这是第一个,也是唯一一个对聆引阁提出质疑的客人。
“的确是死了,难道你当时没有验过尸?”赫连雨嫣要搞清楚事实,杀人的不是聆引阁,而是她赫连雨嫣。“赫连小姐如何认为她没死。”
“桑榆。”两个字答道。不止是在长相,在整个皇都还没有哪家姓桑的。让徐自傲派人跟踪下来到醉湘楼,不是被卖进去就是藏身。至于真不认识还是假不认识,赫连雨嫣她并不在乎。
半符堙呵笑了一声,不得不说,赫连雨嫣的直觉是对的。在桑榆能够接触到黑猫的那一刻,半符堙也就对桑榆产生了好奇。“赫连小姐想要怎么做?”
“带她到将军府,价格是多少?”只要半符堙开口价不多,是赫连雨嫣出得起的她一定出。
“一滴**血。”
听到两字,赫连雨嫣脸上挂上了一抹红晕。不费吹灰之力,聆引阁阁主就只要一滴血,但这总好过出钱,便点点头:“什么时候可以见到她?”
“等。”半符堙用手指在赫连雨嫣手中划出了道口子,没有任何的疼痛感,血滴在半符堙的运作下漂浮在空中,将其装进手中的瓶子,伤口自动愈合。
这手法,赫连雨嫣有些感叹。不过没有多做停留,当即离开,随后要做的事情就是等着“赫连靖纭”回来。

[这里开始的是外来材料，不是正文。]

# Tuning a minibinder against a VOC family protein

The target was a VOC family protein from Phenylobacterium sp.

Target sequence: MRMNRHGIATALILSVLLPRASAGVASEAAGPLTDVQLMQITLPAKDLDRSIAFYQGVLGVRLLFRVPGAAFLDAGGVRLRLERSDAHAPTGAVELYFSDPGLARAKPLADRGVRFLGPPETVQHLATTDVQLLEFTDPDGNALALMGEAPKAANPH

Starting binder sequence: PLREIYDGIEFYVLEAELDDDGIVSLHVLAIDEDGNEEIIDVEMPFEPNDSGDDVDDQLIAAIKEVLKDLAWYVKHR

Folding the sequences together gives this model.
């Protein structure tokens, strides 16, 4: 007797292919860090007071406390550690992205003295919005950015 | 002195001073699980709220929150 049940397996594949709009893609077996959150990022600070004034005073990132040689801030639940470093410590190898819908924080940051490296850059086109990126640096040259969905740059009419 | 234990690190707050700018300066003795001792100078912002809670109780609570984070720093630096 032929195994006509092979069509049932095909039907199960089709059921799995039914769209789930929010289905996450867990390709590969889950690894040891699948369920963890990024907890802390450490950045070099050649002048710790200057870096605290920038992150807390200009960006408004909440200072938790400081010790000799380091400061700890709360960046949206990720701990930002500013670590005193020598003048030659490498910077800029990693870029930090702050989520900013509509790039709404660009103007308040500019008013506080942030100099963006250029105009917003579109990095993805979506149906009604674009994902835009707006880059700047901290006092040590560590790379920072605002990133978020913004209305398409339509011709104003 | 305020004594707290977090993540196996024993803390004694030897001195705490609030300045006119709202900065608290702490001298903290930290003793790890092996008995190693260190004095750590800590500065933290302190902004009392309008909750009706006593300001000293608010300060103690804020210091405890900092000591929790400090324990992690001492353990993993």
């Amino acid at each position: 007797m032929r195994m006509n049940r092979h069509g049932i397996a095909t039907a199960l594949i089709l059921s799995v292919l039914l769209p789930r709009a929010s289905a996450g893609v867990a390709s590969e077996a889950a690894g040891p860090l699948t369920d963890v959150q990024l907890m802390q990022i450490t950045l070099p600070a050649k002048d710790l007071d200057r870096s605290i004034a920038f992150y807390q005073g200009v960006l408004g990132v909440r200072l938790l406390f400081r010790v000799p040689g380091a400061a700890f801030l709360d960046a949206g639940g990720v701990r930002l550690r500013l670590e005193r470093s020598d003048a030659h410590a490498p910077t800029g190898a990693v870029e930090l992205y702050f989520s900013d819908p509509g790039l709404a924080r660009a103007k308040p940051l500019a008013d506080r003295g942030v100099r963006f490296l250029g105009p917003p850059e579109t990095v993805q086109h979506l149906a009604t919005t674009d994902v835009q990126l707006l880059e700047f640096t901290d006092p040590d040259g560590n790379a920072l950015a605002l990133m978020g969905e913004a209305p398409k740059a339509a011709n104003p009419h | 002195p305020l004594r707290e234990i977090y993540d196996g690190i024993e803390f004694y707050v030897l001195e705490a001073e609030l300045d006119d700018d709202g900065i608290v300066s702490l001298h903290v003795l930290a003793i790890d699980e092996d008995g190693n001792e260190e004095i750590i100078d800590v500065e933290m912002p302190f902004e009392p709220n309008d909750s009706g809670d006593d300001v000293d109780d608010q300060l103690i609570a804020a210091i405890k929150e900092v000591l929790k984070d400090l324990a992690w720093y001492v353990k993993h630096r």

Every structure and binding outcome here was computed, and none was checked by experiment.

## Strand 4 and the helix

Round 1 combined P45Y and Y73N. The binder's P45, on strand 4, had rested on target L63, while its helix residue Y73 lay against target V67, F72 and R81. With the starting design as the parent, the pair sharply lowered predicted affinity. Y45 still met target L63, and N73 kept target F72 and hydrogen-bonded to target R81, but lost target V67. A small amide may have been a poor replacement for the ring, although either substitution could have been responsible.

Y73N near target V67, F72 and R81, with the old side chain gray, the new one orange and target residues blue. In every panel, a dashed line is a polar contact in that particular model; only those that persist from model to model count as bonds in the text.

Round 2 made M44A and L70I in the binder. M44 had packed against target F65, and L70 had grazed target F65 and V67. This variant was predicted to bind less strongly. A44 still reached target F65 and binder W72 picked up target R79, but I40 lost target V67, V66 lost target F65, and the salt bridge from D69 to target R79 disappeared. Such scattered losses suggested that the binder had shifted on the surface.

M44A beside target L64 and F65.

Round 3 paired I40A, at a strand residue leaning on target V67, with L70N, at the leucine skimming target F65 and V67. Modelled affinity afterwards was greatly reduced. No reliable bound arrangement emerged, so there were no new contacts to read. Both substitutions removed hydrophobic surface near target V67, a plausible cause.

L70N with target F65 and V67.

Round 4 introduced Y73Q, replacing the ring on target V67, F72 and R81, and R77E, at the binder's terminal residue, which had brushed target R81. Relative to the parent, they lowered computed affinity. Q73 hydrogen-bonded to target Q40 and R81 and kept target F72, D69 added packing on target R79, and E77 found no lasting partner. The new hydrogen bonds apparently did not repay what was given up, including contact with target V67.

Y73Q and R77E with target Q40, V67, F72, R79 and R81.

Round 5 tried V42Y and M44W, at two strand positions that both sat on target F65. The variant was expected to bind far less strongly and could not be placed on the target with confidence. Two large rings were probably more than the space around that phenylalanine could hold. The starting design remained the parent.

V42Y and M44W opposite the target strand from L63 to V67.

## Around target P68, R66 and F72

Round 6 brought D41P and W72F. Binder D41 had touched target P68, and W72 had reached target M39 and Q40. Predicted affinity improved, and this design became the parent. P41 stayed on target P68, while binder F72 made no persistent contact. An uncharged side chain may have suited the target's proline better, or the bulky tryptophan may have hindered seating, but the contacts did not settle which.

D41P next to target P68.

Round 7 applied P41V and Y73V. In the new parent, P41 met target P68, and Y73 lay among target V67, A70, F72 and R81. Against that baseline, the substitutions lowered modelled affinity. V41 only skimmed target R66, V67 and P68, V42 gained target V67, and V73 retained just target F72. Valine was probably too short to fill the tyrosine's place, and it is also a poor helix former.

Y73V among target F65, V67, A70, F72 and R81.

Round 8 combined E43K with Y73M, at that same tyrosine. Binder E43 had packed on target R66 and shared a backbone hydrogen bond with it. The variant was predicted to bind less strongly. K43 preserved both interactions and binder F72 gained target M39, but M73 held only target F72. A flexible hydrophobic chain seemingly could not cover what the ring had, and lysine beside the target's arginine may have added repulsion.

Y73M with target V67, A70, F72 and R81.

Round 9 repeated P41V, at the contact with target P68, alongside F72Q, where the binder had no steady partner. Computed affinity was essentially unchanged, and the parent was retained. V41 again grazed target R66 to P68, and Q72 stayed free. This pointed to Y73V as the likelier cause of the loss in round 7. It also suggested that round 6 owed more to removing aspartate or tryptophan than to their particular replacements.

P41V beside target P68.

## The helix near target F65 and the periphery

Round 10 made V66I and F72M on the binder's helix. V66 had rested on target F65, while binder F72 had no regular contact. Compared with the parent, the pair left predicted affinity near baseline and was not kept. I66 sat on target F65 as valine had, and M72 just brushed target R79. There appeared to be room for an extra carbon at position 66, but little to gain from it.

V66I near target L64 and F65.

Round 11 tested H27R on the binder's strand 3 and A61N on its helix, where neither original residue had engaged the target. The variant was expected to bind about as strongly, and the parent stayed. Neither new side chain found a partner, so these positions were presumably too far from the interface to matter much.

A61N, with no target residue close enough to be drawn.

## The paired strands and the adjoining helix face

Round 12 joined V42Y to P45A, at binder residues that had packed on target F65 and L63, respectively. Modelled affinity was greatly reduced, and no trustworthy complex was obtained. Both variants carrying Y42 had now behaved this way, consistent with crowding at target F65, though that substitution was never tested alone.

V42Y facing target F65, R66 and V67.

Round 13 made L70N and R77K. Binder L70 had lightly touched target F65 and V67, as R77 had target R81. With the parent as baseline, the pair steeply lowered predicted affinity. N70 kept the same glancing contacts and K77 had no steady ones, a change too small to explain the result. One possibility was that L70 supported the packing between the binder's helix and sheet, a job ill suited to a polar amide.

赫连雨嫣走了没有多久,从一处走来一名男子拜在半符堙的面前道:“阁主,国师的事情怎么处理?”在国师府,聆引阁所安排的好几个人已经被杀掉了。
国师的事情让半符堙足以知道这个人不好惹,再调查下去对他们来说只有坏处,没有任何好处。“告诉之前的那位公子,这一单,我们接不了。”